KORANIKATARU

子らに語る時々日記

河内長野市長選2012その2

選挙というのは、属人的な能力の優劣を競うものではない。
地域特性が色濃く影響し、要は、何であっても票を多く取ったものが勝つ。

地元に根を下ろし、刷り込みのようにポスターが長期にわたり各地あまねく貼られている現職のアドバンテージは強大だ。

現場で不評かこっているとは聞くものの、全体的な知名度では圧倒的な差が歴然としている。その点、ぽっと出の島田智明が敵うはずがない。

しかも、現職には若き地元のスター府議が味方についている。
デュオで売り出しているのかと見紛うほど、河内長野市内は二人並んだポスターがそこかしこ貼られ、その様子は風景として定着していると言えるほどである。

このスター府議が地元で鉄板の3万票を操れるという。

河内長野有権者が10万だとして、よほど注目を集めない限り投票率は上限4割と見込むのが妥当である。
であれば、総投票数は多くて4万票。
つまり、2万票が勝敗を分けることになる。
3万も組織票あれば安全パイだ。

島田智明に勝ち目はなさそうだ。
無為無策と陰口叩かれる現職に敗れるのではない。
太鼓持ちする若きスターに、屈するのである。

スターはこの道一筋、物心ついた頃から叩き込まれたのだろうか、寝ても覚めてもあの手この手、票の獲得に余念がない。
ホームページを見ると、コンペやらバス旅行やら、有権者の興をひくための行事に埋め尽くされている。
冠婚葬祭にもまめに顔を出すという。票取りのコンピテンシー。3万束ねる男の凄まじい執念すら感じる。背負う責任も重大だろう。
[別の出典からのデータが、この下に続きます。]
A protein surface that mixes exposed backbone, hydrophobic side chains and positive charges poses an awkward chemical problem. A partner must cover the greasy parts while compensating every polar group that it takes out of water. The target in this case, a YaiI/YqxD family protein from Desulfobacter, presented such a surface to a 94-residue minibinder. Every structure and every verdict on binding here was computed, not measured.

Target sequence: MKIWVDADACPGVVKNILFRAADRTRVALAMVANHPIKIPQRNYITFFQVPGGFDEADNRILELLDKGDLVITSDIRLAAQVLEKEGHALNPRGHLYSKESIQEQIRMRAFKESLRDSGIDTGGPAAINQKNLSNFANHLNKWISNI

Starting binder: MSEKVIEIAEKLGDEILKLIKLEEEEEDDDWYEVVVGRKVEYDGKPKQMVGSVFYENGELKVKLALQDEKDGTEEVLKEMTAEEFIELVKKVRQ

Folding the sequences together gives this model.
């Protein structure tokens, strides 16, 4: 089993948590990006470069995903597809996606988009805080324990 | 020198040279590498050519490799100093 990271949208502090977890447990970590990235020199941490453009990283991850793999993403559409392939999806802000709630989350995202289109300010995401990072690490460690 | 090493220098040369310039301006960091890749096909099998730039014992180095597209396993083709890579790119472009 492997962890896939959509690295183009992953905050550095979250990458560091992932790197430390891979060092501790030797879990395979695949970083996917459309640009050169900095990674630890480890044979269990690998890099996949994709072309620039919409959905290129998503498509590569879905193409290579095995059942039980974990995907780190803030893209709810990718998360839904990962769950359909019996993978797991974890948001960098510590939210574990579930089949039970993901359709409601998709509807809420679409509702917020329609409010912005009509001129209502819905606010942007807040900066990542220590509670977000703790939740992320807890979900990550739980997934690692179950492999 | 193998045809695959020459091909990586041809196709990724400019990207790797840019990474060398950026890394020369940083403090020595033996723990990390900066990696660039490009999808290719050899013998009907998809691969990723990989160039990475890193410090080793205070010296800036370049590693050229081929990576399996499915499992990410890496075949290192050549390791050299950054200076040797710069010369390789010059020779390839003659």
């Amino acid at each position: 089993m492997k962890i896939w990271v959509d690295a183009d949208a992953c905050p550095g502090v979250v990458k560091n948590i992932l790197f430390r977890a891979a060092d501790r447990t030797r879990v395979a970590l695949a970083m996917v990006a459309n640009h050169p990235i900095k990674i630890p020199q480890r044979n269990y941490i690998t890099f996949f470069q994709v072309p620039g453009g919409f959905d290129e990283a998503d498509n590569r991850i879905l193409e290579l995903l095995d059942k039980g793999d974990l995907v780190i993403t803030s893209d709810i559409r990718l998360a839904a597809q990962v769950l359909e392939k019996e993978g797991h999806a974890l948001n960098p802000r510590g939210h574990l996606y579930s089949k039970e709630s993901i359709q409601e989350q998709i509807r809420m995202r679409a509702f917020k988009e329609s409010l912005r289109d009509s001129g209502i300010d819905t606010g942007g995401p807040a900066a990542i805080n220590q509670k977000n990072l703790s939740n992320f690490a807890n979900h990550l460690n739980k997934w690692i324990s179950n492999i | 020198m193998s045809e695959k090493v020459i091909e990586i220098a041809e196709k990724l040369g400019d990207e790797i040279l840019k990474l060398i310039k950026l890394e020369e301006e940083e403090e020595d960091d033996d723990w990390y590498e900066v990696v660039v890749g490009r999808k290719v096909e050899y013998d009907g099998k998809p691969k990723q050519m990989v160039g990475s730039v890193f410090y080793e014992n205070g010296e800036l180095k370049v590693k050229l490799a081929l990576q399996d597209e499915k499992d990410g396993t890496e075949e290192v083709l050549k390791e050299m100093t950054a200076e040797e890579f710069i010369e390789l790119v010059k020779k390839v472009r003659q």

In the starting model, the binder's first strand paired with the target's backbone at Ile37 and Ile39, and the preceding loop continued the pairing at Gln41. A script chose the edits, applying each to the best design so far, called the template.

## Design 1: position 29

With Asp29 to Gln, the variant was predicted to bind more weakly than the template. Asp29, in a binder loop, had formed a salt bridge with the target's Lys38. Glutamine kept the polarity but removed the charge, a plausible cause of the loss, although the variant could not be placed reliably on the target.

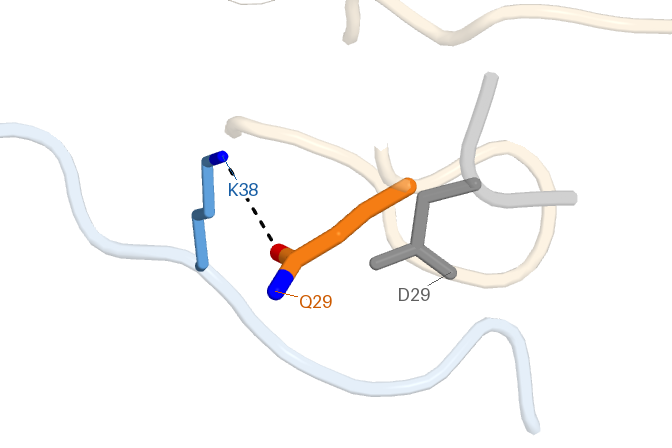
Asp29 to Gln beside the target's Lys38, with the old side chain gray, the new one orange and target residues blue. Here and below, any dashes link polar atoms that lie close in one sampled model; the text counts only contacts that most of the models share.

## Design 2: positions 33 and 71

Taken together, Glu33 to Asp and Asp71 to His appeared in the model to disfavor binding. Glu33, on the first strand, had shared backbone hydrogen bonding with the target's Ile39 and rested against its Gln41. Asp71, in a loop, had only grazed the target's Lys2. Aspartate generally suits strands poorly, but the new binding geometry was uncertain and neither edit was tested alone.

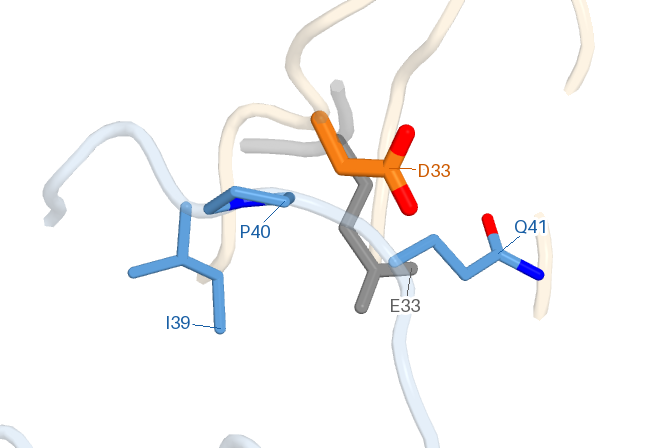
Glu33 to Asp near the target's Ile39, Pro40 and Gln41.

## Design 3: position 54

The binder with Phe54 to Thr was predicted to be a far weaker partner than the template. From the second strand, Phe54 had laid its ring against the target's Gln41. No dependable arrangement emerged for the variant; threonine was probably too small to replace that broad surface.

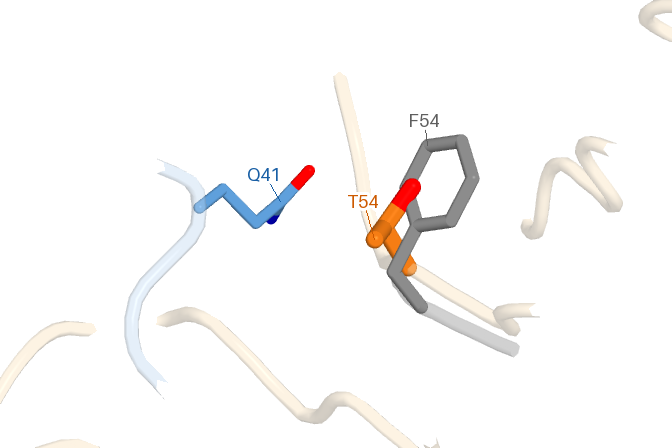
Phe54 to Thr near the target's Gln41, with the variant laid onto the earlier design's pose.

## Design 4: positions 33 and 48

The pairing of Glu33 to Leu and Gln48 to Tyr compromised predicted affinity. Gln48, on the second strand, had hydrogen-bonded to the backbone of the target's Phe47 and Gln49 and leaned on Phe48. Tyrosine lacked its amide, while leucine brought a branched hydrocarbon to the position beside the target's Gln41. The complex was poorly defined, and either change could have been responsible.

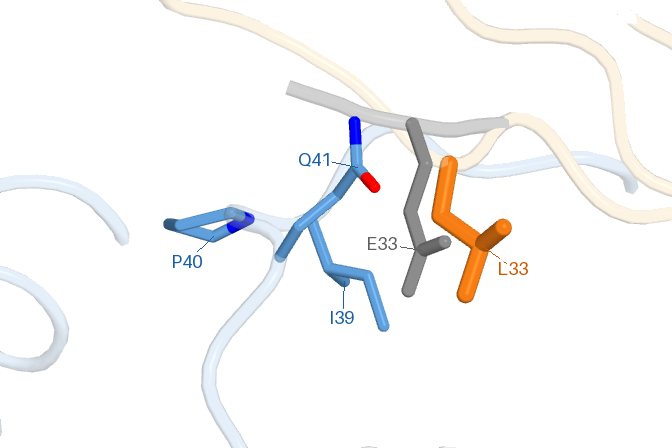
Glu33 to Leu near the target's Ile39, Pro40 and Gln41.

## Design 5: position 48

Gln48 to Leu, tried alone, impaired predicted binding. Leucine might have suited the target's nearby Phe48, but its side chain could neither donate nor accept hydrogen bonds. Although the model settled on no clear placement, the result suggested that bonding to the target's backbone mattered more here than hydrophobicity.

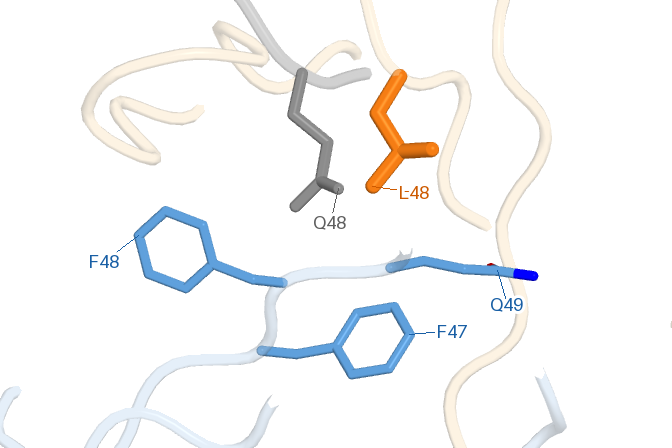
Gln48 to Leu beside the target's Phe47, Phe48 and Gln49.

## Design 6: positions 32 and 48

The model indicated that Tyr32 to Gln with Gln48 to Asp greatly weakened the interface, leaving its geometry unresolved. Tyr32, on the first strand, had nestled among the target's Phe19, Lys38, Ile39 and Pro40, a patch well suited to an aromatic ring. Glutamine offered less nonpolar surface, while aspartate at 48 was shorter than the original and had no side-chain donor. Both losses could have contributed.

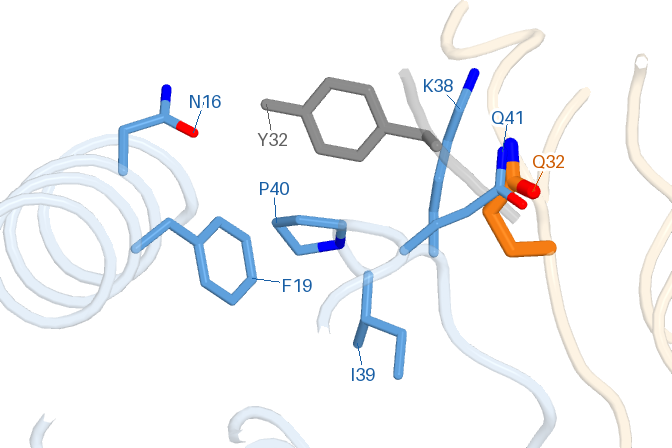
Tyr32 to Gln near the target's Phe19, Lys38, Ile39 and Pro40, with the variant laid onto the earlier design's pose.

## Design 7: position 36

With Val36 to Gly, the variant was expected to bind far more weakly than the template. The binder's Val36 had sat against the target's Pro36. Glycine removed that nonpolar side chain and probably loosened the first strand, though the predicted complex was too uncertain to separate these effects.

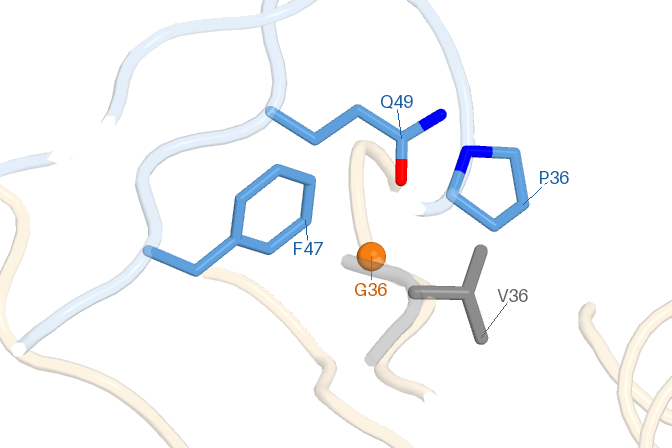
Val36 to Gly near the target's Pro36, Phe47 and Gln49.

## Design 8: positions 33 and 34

反面、票固めに捧げられた人生、票集めに最適化された人生と地元の皮肉屋に揶揄されるのも頷ける。
その人気を嫉んでか、行政に関する勉強などそっちのけで、地元を代表しての実質の仕事においては全くの体たらくだという声もある。

その若きスターが現職が演説する前に必ず露払いをする。
キーワードはいまをときめく維新の会。
何の話か要点不明のまま、橋下徹の名だけは明瞭に連呼、場を十分にあたためて後、カゴから降りる公家風情の現職にマイクを渡す。
この現職と橋下徹が何の関係かはもう一つ分からない。
この老境の元社会科教師は、あの時代の寵児橋下徹一押しの人物なのか。

委細はともかく相手は3万票持つ。
正確に言うと、現職は丸腰同然のはずだが、現職の若き座持ちが3万票持ち、勝負の行方を決定づけているということである。

おまけに、献金したのかどうか、地元の宗教団体が現職の応援にまわった。
強固な一枚岩で知られる宗教団体である。
右を向けと指令があれば皆そろって右を向き、黄色いシャツを着ろと言われればシャツ以外まで黄色にする、という。

件の学会票は4000は優に越えるという噂だ。
スター府議の票と重複する部分もあるだろうが、献金でか何によるかは知るべくもないが、それらは取り込まれ、現職は必ず勝てるという状況となった。

島田智明は、地元の力学に翻弄され、とどめを刺された。